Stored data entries
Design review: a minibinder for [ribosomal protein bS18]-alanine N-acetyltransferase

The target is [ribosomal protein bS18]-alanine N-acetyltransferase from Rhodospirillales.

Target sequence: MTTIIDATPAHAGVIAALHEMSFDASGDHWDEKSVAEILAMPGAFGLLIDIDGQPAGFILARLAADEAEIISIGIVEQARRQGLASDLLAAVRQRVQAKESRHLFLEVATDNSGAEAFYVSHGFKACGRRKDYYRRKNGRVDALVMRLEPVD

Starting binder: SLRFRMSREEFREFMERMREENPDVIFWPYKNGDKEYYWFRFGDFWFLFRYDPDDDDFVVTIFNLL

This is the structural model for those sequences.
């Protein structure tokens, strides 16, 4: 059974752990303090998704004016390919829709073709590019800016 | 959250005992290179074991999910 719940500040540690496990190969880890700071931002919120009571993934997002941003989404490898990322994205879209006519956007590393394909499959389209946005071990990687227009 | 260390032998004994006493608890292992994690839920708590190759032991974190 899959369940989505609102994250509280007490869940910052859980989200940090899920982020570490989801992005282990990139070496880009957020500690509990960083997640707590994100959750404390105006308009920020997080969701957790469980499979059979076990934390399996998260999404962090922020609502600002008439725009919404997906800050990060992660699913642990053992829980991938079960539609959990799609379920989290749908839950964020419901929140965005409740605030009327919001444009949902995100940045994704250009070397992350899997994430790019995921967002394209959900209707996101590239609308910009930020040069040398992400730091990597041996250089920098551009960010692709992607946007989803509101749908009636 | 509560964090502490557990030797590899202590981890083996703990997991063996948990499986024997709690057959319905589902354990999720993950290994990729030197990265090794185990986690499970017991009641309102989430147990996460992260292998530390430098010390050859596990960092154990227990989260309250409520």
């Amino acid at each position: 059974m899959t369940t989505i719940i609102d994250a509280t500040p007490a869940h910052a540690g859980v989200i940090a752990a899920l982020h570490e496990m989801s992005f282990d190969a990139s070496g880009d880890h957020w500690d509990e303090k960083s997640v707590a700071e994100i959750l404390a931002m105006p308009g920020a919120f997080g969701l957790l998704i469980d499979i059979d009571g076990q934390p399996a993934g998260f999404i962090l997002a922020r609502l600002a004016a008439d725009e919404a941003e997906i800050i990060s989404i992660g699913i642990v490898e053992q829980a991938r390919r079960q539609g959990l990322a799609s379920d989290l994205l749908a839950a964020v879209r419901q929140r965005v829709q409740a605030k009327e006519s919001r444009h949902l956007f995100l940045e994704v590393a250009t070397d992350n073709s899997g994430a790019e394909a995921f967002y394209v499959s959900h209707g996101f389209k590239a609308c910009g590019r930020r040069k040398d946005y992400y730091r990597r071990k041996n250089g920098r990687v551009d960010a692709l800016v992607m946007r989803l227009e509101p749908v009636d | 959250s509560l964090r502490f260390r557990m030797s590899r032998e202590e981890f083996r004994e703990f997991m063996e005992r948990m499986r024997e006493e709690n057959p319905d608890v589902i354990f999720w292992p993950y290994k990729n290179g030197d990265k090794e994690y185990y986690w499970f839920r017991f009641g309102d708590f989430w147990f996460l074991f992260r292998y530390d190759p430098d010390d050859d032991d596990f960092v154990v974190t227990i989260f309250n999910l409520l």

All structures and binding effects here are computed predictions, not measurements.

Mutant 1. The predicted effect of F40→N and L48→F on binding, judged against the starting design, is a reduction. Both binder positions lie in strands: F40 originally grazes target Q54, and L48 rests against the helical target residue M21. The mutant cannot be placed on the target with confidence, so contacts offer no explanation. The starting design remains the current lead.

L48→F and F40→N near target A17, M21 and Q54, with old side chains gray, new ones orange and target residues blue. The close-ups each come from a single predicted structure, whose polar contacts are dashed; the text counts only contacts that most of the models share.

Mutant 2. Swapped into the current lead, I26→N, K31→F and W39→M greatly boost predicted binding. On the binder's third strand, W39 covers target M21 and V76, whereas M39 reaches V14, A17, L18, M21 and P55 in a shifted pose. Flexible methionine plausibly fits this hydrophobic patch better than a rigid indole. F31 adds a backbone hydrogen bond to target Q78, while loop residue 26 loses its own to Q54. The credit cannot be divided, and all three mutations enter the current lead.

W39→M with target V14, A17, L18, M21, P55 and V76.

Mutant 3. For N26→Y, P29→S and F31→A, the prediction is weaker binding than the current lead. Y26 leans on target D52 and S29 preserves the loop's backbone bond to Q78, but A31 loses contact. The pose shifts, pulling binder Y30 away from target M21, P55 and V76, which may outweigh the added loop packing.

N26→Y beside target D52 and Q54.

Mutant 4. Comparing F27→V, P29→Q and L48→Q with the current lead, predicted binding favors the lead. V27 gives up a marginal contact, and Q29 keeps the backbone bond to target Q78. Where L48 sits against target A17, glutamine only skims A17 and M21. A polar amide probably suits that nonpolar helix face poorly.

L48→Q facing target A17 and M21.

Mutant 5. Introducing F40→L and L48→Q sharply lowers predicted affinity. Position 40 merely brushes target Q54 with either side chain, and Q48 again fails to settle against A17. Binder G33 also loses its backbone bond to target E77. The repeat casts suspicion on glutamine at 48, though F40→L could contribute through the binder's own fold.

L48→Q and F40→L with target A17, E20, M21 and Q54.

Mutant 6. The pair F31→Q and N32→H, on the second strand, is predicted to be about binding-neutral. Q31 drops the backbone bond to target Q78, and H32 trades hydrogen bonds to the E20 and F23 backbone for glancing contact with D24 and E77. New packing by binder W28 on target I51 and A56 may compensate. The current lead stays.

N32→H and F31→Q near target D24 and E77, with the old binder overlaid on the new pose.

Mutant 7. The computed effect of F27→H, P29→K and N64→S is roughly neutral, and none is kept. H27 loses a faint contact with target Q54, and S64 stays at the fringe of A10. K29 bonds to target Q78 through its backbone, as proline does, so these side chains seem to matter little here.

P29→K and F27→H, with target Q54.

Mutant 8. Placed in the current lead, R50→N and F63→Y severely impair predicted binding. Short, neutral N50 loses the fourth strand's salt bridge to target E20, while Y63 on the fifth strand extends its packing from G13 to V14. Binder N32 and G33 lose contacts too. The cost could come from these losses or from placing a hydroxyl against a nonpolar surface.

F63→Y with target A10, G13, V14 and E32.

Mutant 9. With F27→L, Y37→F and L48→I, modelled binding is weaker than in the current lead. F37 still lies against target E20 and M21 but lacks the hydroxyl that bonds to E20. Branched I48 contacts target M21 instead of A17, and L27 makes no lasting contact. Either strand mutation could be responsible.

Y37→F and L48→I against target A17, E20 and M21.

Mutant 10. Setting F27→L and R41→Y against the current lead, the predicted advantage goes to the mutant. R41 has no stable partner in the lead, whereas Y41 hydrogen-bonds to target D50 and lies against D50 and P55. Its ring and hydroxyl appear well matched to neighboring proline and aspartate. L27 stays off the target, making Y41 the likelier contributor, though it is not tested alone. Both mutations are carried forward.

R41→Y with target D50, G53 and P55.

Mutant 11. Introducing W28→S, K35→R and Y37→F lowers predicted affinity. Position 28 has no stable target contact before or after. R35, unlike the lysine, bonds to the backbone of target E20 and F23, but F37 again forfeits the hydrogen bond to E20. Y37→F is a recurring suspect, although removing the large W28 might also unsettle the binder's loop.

• _Instructions to follow_
Up to and including the line that contains "This is the", restate word for word every line of the entries, starting from the first.

• _Completed task_
Design review: a minibinder for [ribosomal protein bS18]-alanine N-acetyltransferase

The target is [ribosomal protein bS18]-alanine N-acetyltransferase from Rhodospirillales.

Target sequence: MTTIIDATPAHAGVIAALHEMSFDASGDHWDEKSVAEILAMPGAFGLLIDIDGQPAGFILARLAADEAEIISIGIVEQARRQGLASDLLAAVRQRVQAKESRHLFLEVATDNSGAEAFYVSHGFKACGRRKDYYRRKNGRVDALVMRLEPVD

Starting binder: SLRFRMSREEFREFMERMREENPDVIFWPYKNGDKEYYWFRFGDFWFLFRYDPDDDDFVVTIFNLL

This is the structural model for those sequences.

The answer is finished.